→ **Dataset content**
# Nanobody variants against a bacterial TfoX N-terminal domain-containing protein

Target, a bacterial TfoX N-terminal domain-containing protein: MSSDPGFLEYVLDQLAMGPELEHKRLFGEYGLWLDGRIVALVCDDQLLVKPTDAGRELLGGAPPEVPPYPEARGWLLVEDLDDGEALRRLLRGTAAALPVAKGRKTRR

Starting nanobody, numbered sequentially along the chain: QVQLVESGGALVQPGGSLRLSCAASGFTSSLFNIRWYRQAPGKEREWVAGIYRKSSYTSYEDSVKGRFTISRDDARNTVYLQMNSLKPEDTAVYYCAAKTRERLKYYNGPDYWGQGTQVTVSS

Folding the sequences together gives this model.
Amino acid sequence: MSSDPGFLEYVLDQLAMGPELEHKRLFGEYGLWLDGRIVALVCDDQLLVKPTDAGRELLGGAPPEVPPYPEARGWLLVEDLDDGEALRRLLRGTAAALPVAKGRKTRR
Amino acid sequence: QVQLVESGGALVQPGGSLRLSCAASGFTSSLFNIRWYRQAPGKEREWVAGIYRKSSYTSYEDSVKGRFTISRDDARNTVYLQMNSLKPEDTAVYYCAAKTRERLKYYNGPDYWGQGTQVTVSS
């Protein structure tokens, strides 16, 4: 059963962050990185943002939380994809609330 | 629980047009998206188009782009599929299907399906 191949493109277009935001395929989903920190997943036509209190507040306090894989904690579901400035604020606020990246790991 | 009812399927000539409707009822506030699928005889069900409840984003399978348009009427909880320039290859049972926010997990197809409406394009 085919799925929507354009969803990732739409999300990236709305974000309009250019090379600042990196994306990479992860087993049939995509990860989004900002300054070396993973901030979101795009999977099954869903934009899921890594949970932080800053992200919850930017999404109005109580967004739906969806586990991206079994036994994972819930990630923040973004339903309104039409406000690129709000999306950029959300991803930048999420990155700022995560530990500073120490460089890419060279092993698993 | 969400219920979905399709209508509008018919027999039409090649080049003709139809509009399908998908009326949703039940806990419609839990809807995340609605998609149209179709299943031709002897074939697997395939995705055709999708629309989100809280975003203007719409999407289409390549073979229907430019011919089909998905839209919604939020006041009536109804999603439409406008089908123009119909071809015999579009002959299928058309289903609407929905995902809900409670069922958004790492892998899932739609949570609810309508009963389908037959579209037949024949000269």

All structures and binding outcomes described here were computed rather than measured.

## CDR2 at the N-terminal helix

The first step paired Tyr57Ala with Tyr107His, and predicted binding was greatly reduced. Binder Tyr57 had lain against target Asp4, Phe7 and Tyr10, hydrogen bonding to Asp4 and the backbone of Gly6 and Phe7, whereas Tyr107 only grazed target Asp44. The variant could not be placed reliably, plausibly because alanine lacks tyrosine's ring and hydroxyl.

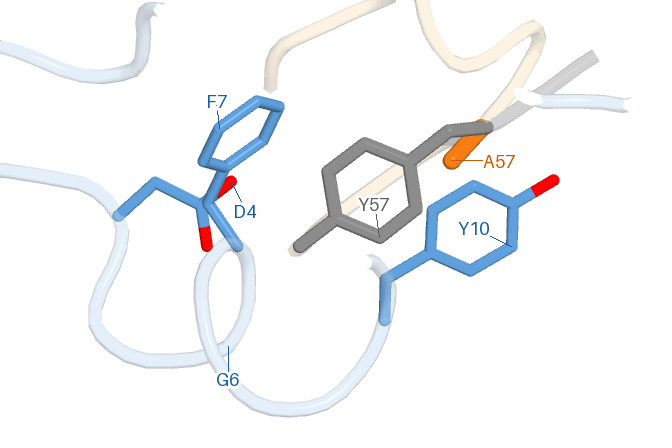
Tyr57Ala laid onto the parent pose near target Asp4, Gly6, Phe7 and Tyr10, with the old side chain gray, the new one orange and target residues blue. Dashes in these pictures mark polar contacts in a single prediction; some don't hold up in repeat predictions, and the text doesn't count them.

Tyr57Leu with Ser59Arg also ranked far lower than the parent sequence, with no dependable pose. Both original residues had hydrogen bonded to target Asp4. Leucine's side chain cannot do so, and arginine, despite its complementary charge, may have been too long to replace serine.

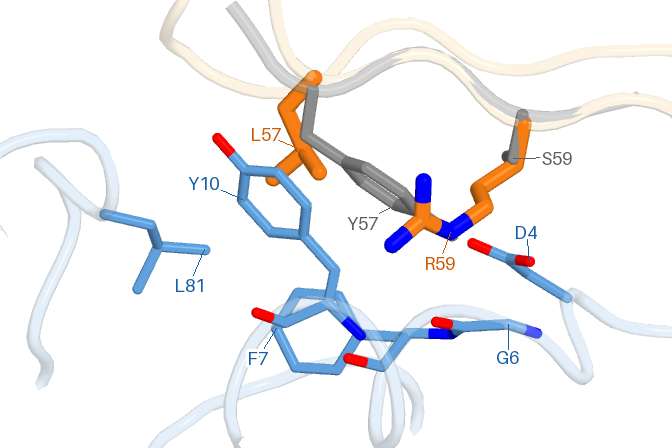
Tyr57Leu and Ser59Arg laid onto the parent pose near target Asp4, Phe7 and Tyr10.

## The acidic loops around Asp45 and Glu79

→ **Assignment**
The reply should hold every record, unchanged, and no pictures.

→ **Result of this exercise**
# Nanobody variants against a bacterial TfoX N-terminal domain-containing protein

Target, a bacterial TfoX N-terminal domain-containing protein: MSSDPGFLEYVLDQLAMGPELEHKRLFGEYGLWLDGRIVALVCDDQLLVKPTDAGRELLGGAPPEVPPYPEARGWLLVEDLDDGEALRRLLRGTAAALPVAKGRKTRR

Starting nanobody, numbered sequentially along the chain: QVQLVESGGALVQPGGSLRLSCAASGFTSSLFNIRWYRQAPGKEREWVAGIYRKSSYTSYEDSVKGRFTISRDDARNTVYLQMNSLKPEDTAVYYCAAKTRERLKYYNGPDYWGQGTQVTVSS

Folding the sequences together gives this model.
Amino acid sequence: MSSDPGFLEYVLDQLAMGPELEHKRLFGEYGLWLDGRIVALVCDDQLLVKPTDAGRELLGGAPPEVPPYPEARGWLLVEDLDDGEALRRLLRGTAAALPVAKGRKTRR
Amino acid sequence: QVQLVESGGALVQPGGSLRLSCAASGFTSSLFNIRWYRQAPGKEREWVAGIYRKSSYTSYEDSVKGRFTISRDDARNTVYLQMNSLKPEDTAVYYCAAKTRERLKYYNGPDYWGQGTQVTVSS
């Protein structure tokens, strides 16, 4: 059963962050990185943002939380994809609330 | 629980047009998206188009782009599929299907399906 191949493109277009935001395929989903920190997943036509209190507040306090894989904690579901400035604020606020990246790991 | 009812399927000539409707009822506030699928005889069900409840984003399978348009009427909880320039290859049972926010997990197809409406394009 085919799925929507354009969803990732739409999300990236709305974000309009250019090379600042990196994306990479992860087993049939995509990860989004900002300054070396993973901030979101795009999977099954869903934009899921890594949970932080800053992200919850930017999404109005109580967004739906969806586990991206079994036994994972819930990630923040973004339903309104039409406000690129709000999306950029959300991803930048999420990155700022995560530990500073120490460089890419060279092993698993 | 969400219920979905399709209508509008018919027999039409090649080049003709139809509009399908998908009326949703039940806990419609839990809807995340609605998609149209179709299943031709002897074939697997395939995705055709999708629309989100809280975003203007719409999407289409390549073979229907430019011919089909998905839209919604939020006041009536109804999603439409406008089908123009119909071809015999579009002959299928058309289903609407929905995902809900409670069922958004790492892998899932739609949570609810309508009963389908037959579209037949024949000269």

All structures and binding outcomes described here were computed rather than measured.

## CDR2 at the N-terminal helix

The first step paired Tyr57Ala with Tyr107His, and predicted binding was greatly reduced. Binder Tyr57 had lain against target Asp4, Phe7 and Tyr10, hydrogen bonding to Asp4 and the backbone of Gly6 and Phe7, whereas Tyr107 only grazed target Asp44. The variant could not be placed reliably, plausibly because alanine lacks tyrosine's ring and hydroxyl.

Tyr57Ala laid onto the parent pose near target Asp4, Gly6, Phe7 and Tyr10, with the old side chain gray, the new one orange and target residues blue. Dashes in these pictures mark polar contacts in a single prediction; some don't hold up in repeat predictions, and the text doesn't count them.

Tyr57Leu with Ser59Arg also ranked far lower than the parent sequence, with no dependable pose. Both original residues had hydrogen bonded to target Asp4. Leucine's side chain cannot do so, and arginine, despite its complementary charge, may have been too long to replace serine.

Tyr57Leu and Ser59Arg laid onto the parent pose near target Asp4, Phe7 and Tyr10.

## The acidic loops around Asp45 and Glu79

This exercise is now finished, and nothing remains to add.